En realidad cuando se quiere pensar en la mujer al margen del varón
(y viceversa) tiene lugar un desdibujamiento. Este ponerse la mujer al margen del varón significa que el varón es, no simplemente otro y distinto, sino algo extraño. Esto sí sucede con la mesa o el automóvil: no son ni la mesa ni el automóvil cosas que se encuentren a nuestro lado como otros y distintos, porque con ellas nada nos une, sino que son extrañas y por completo diferentes. Por el contrario, muy por el contrario, mujeres y varones, en nuestra condición de tales, nos distinguimos dentro de una proximidad y semejanza, en el marco de una, por así decirlo, familiaridad y mutua pertenencia. Tengo para mí que cuando la mujer mira con odio y asco al varón, en realidad odia y se asquea de una parte de sí misma. Y lo mismo exactamente sucede en sentido contrario.
Es evidente, entonces, que el desconocimiento que la idea feminista de la mujer comporta desemboca en su aislamiento. De hecho, lo que pretende el feminismo radical es un encerramiento de la mujer en sí misma. Un encerramiento que, por serlo de la mujer en cuanto tal, es inexorablemente un aislamiento de la corporalidad y de la sexualidad.
Quizás ese feminismo persigue otra cosa, pero es seguro que tiene como consecuencia ésta de la soledad.
En 1920, la activista Margaret Sanger, en su libro titulado La mujer y la nueva raza, escribía:
No puede nacer una raza libre de madres esclavas. Ninguna mujer podrá considerarse libre hasta que no posea y gobierne su propio cuerpo. Ninguna podría considerarse libre hasta que no pueda escoger conscientemente si quiere o no ser madre.
En un sentido semejante, en la misma dirección, se mueve Ángela
Davis cuando, a finales de los 70, escribía:
El control de la natalidad –la elección individual, los métodos anticonceptivos seguros, así como los abortos cuando son necesarios– es un prerrequisito fundamental para la emancipación de las mujeres.

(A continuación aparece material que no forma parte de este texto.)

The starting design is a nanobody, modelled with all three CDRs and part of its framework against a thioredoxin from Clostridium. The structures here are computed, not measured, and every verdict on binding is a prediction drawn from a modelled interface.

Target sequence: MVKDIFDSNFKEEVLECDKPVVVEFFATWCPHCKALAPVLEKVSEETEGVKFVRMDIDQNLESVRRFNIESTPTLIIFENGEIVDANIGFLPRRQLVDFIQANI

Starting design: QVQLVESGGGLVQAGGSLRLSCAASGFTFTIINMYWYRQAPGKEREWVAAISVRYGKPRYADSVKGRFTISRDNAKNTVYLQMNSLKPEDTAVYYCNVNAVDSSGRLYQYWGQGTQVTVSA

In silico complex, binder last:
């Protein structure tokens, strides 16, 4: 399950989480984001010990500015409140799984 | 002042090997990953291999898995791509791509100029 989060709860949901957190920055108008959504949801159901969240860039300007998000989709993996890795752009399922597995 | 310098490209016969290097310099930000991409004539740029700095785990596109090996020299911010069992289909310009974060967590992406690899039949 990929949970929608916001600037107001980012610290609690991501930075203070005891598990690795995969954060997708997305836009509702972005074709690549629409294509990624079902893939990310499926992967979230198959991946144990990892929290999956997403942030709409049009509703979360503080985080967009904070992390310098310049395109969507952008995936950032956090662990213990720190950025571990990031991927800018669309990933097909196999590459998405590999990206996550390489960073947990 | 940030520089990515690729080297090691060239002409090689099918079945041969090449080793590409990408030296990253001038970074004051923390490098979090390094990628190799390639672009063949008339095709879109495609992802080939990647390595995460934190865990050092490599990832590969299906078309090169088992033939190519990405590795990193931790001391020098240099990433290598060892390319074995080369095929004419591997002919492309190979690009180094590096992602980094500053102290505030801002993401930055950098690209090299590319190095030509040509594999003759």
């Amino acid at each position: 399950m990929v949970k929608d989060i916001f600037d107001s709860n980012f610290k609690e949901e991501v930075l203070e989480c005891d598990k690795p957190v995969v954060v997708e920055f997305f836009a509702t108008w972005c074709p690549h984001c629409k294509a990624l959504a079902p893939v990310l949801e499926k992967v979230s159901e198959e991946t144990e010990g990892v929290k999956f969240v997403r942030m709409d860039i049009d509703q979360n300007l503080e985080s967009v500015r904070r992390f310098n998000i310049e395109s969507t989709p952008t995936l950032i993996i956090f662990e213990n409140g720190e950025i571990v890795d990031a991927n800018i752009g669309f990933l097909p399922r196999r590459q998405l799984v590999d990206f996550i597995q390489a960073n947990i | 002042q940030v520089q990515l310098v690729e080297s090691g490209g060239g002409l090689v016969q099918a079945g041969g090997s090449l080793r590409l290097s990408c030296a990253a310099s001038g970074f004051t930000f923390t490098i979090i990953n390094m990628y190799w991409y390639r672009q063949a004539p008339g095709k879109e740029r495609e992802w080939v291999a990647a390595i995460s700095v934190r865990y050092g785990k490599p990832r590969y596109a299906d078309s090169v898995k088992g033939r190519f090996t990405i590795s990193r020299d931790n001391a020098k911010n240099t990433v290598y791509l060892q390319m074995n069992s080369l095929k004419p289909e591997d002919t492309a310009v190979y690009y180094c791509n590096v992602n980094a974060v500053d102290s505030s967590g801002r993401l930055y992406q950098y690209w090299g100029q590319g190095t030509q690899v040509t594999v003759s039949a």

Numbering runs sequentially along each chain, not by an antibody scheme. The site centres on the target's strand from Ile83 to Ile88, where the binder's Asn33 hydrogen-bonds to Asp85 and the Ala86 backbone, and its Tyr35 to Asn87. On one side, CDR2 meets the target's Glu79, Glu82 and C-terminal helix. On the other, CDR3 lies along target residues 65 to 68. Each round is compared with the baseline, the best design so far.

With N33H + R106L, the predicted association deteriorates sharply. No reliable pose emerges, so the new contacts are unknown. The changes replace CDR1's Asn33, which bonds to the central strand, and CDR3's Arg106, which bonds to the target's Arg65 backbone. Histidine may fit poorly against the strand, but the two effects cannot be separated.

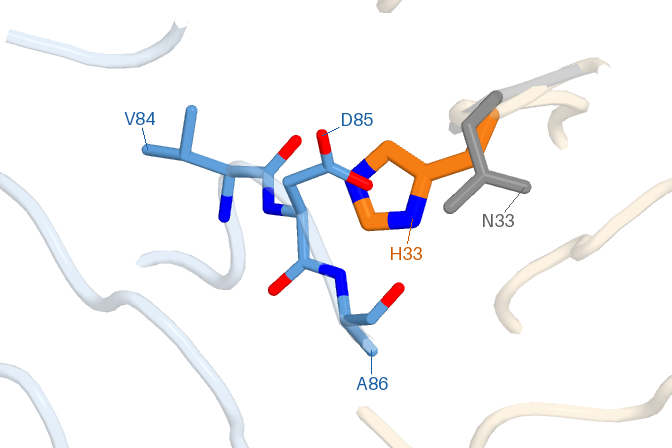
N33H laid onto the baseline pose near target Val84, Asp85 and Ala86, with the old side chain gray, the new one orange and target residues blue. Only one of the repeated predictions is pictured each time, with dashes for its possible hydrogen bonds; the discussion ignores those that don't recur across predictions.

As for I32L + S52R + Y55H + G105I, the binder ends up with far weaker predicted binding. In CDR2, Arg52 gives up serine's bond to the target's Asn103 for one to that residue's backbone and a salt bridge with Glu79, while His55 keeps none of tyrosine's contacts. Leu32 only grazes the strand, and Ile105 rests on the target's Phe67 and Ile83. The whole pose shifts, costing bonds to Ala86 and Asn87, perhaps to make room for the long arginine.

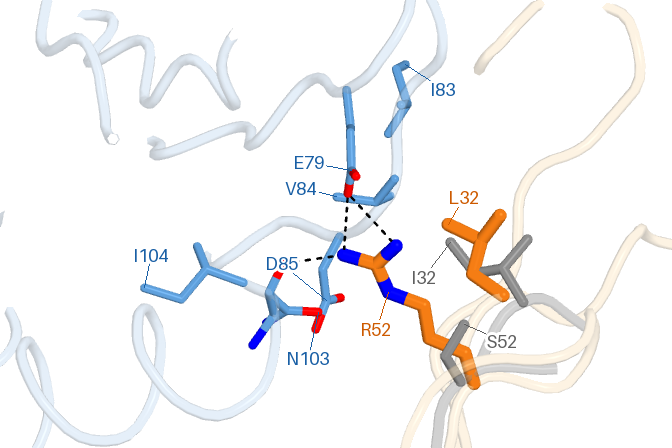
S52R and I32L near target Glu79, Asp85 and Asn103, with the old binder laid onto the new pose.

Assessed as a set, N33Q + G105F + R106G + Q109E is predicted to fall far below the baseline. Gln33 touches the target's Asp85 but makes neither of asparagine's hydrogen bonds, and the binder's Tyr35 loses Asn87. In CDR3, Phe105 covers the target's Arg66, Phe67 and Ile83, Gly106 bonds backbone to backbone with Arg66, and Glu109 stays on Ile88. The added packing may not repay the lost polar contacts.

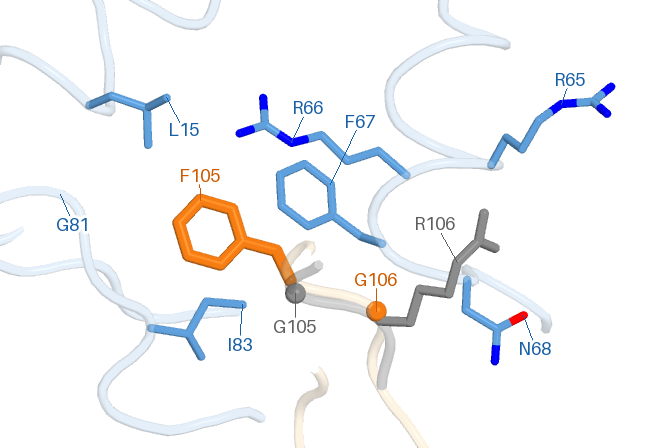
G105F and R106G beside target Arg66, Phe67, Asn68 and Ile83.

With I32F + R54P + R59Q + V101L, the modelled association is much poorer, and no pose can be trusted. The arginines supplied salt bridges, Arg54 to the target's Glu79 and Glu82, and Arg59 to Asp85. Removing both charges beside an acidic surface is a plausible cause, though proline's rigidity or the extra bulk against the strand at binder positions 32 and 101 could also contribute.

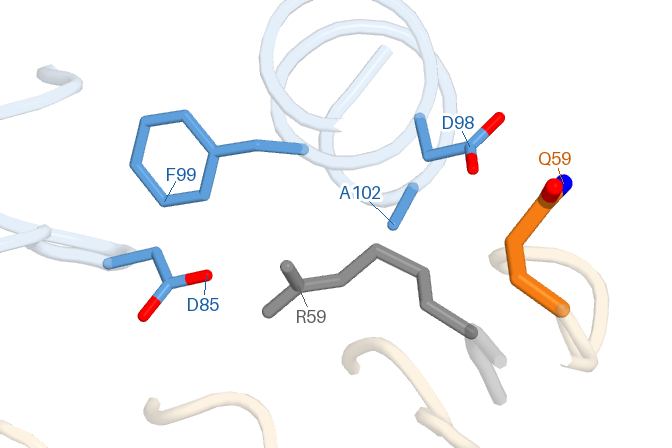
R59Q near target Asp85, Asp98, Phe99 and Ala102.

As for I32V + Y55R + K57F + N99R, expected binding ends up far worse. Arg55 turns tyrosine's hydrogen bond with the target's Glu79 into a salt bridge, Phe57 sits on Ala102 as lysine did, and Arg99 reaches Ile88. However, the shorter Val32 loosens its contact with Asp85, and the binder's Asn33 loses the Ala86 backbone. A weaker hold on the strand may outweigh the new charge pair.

O sea: el dominio del propio cuerpo requiere, para esta feminista, la construcción de una sexualidad autosuficiente. Por eso, para este feminismo es vital la existencia y el empleo de medios médicos y farmacéuticos que separen la sexualidad femenina de toda clase de consecuencias y, sobre todo, y en lo posible, de la cooperación procreativa con el varón, que es el peor enemigo. En estas condiciones, la mujer se hace dueña y señora de la vida, con potestad absoluta para ejercer o no su fecundidad. Mientras tanto, el varón, aislado también en su ser masculino, queda reducido a un medio ocasional al que se le puede conceder quizás, en un gesto generoso, algunas gotas de placer.